Quantized Models Overview
The following quantized models are available for use:
- 2.0bpw8h quants – Tested on one RTX 3090 at 32k context length.
- 2.2bpw8h quants
- 3.7bpw8h quants – Working on dual RTX 3090s at 128k context length.
- 3.8bpw8h quants
- 4.0bpw8h quants – Working at 98k context length.
- 4.4bpw8h quants – Working at 64k context length.
- 6.0bpw8h quants
- 7.0bpw8h quants
- 8.0bpw8h quants
Testing the Models
All tests on these models were conducted in a headless Linux environment. Make sure there’s no active desktop environment, as this can hinder performance by consuming VRAM.
Troubleshooting Tips
If you encounter issues when using the Lumimaid model or its quantizations, consider the following:
- Ensure that your GPU drivers are up-to-date and compatible with the required software.

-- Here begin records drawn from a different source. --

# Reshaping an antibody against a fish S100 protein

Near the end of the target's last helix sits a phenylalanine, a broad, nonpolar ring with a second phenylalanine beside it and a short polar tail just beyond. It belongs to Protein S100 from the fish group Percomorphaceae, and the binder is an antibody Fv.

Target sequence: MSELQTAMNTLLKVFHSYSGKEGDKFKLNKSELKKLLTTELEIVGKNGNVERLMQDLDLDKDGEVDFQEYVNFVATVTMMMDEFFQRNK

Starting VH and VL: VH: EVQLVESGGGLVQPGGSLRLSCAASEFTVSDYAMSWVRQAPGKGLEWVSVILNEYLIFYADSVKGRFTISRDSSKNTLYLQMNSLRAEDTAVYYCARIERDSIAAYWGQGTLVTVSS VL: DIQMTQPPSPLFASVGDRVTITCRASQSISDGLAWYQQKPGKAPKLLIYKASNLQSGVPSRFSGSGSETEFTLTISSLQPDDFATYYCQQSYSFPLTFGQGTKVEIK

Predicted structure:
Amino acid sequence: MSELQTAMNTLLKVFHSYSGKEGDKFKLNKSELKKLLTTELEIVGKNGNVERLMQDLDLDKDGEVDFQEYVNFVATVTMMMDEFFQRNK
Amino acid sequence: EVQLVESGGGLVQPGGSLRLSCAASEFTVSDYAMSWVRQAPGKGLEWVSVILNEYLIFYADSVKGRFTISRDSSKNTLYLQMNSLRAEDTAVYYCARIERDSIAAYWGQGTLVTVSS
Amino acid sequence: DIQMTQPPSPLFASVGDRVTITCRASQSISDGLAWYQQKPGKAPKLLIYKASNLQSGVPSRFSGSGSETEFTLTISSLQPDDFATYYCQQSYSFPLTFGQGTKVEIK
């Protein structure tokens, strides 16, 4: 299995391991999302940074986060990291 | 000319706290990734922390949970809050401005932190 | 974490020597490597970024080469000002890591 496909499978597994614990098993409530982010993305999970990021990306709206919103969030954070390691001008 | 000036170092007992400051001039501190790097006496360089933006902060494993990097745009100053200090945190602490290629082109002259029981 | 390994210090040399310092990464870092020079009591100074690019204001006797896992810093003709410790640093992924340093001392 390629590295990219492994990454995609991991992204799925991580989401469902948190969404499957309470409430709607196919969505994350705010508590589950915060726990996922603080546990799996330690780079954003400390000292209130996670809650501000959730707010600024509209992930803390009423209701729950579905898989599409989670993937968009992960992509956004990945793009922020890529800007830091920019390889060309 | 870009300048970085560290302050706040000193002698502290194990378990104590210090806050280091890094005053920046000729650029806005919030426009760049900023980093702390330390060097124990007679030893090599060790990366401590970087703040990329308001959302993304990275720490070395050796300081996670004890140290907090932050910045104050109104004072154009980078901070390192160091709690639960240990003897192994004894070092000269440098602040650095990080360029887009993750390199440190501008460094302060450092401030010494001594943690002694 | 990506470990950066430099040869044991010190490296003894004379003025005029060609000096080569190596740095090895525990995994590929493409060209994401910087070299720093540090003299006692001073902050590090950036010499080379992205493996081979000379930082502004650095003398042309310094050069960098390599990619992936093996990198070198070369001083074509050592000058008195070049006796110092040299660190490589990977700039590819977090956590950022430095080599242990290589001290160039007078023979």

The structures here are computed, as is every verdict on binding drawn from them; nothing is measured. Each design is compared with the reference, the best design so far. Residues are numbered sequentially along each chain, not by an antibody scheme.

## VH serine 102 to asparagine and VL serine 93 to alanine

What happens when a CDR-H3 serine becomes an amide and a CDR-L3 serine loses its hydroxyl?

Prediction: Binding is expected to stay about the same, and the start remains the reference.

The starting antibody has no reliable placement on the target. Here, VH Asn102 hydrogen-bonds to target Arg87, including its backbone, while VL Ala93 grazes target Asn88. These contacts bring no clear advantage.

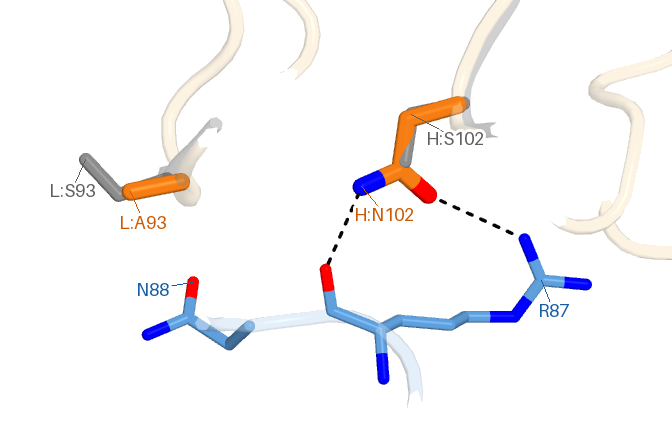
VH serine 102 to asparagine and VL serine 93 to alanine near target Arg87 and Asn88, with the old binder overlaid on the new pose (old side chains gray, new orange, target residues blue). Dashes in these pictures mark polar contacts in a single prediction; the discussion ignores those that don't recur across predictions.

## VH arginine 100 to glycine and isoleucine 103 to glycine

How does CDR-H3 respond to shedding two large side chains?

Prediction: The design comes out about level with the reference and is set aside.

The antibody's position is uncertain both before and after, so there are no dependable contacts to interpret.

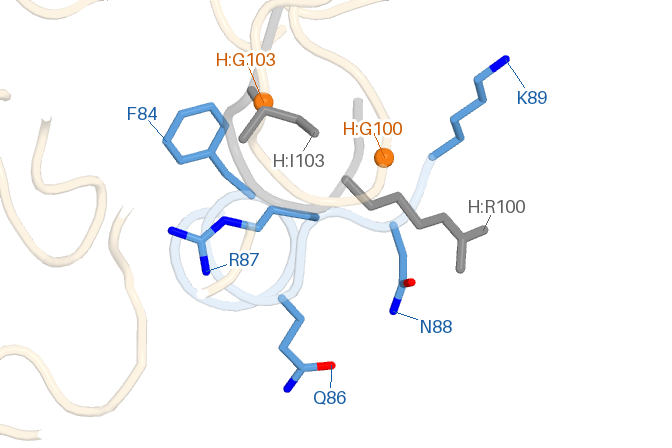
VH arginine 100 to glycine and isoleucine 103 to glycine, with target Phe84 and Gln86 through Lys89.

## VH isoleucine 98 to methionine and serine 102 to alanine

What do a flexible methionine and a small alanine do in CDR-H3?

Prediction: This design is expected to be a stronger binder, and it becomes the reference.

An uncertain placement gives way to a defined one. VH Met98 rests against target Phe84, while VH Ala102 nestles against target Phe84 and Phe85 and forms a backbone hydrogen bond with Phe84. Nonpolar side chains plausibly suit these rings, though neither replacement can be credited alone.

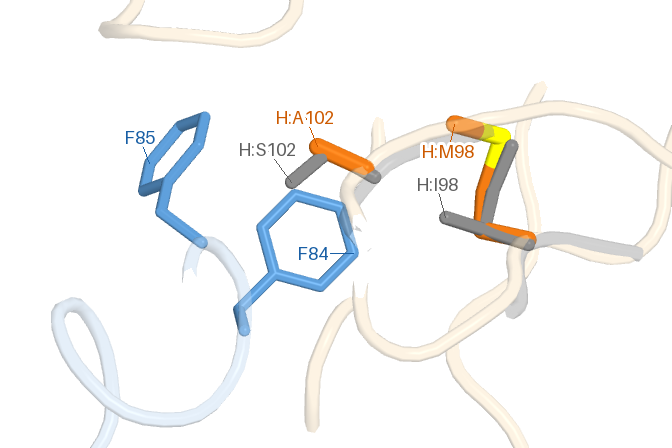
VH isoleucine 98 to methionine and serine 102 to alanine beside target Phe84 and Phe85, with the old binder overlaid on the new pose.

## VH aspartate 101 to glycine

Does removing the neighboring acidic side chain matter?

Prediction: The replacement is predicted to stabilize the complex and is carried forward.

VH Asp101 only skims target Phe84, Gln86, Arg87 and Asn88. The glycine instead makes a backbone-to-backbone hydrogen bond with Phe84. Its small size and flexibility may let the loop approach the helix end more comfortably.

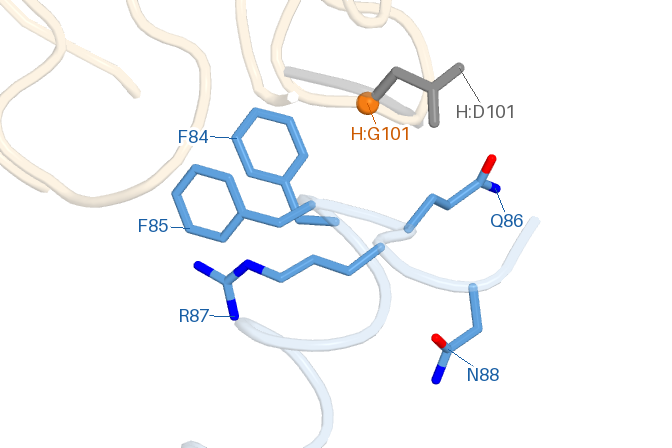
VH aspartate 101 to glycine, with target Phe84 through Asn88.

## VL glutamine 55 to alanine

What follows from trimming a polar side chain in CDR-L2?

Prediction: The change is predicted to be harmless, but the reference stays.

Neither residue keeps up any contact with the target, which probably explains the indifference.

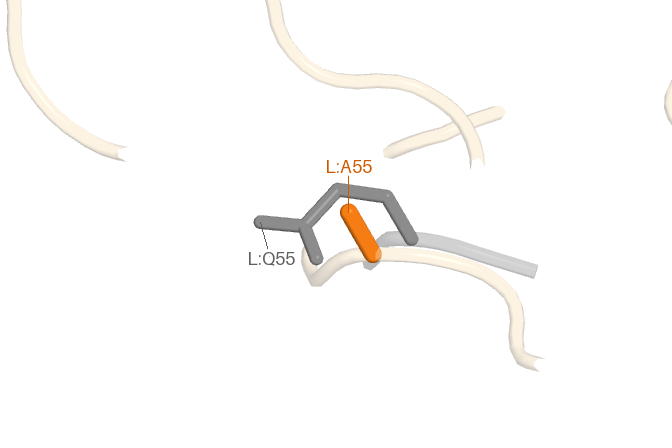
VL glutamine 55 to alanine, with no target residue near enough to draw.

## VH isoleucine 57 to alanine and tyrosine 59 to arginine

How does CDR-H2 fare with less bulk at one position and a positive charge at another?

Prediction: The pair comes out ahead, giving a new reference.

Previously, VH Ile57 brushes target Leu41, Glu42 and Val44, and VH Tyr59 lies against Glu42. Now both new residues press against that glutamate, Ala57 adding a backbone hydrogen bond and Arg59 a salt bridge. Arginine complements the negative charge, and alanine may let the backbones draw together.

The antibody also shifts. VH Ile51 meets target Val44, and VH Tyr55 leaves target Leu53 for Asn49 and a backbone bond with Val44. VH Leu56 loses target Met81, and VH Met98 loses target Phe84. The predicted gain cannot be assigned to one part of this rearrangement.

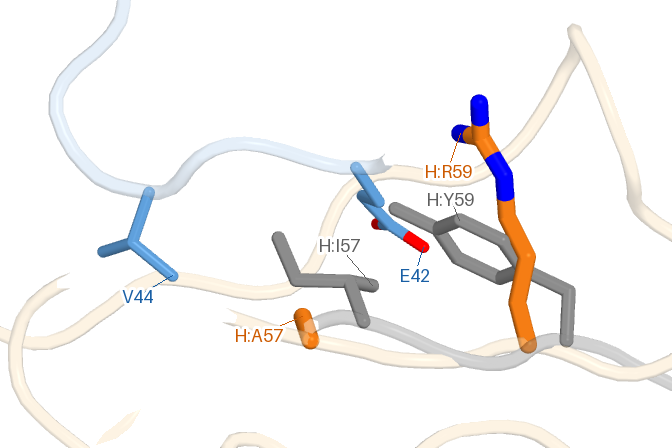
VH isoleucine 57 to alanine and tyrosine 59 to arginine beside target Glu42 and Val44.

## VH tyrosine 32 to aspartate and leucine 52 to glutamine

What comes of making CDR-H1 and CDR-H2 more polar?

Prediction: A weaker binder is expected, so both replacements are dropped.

- Check that you have adequate VRAM available for the quantization level you’re trying to run.
- Verify the installation of TabbyAPI and ensure that Q4 cache is correctly enabled.
- If you’re still having issues, reach out for additional quantized options. Feel free to ask!
For more insights, updates, or to collaborate on AI development projects, stay connected with fxis.ai.
Conclusion
At fxis.ai, we believe that such advancements are crucial for the future of AI, as they enable more comprehensive and effective solutions. Our team is continually exploring new methodologies to push the envelope in artificial intelligence, ensuring that our clients benefit from the latest technological innovations.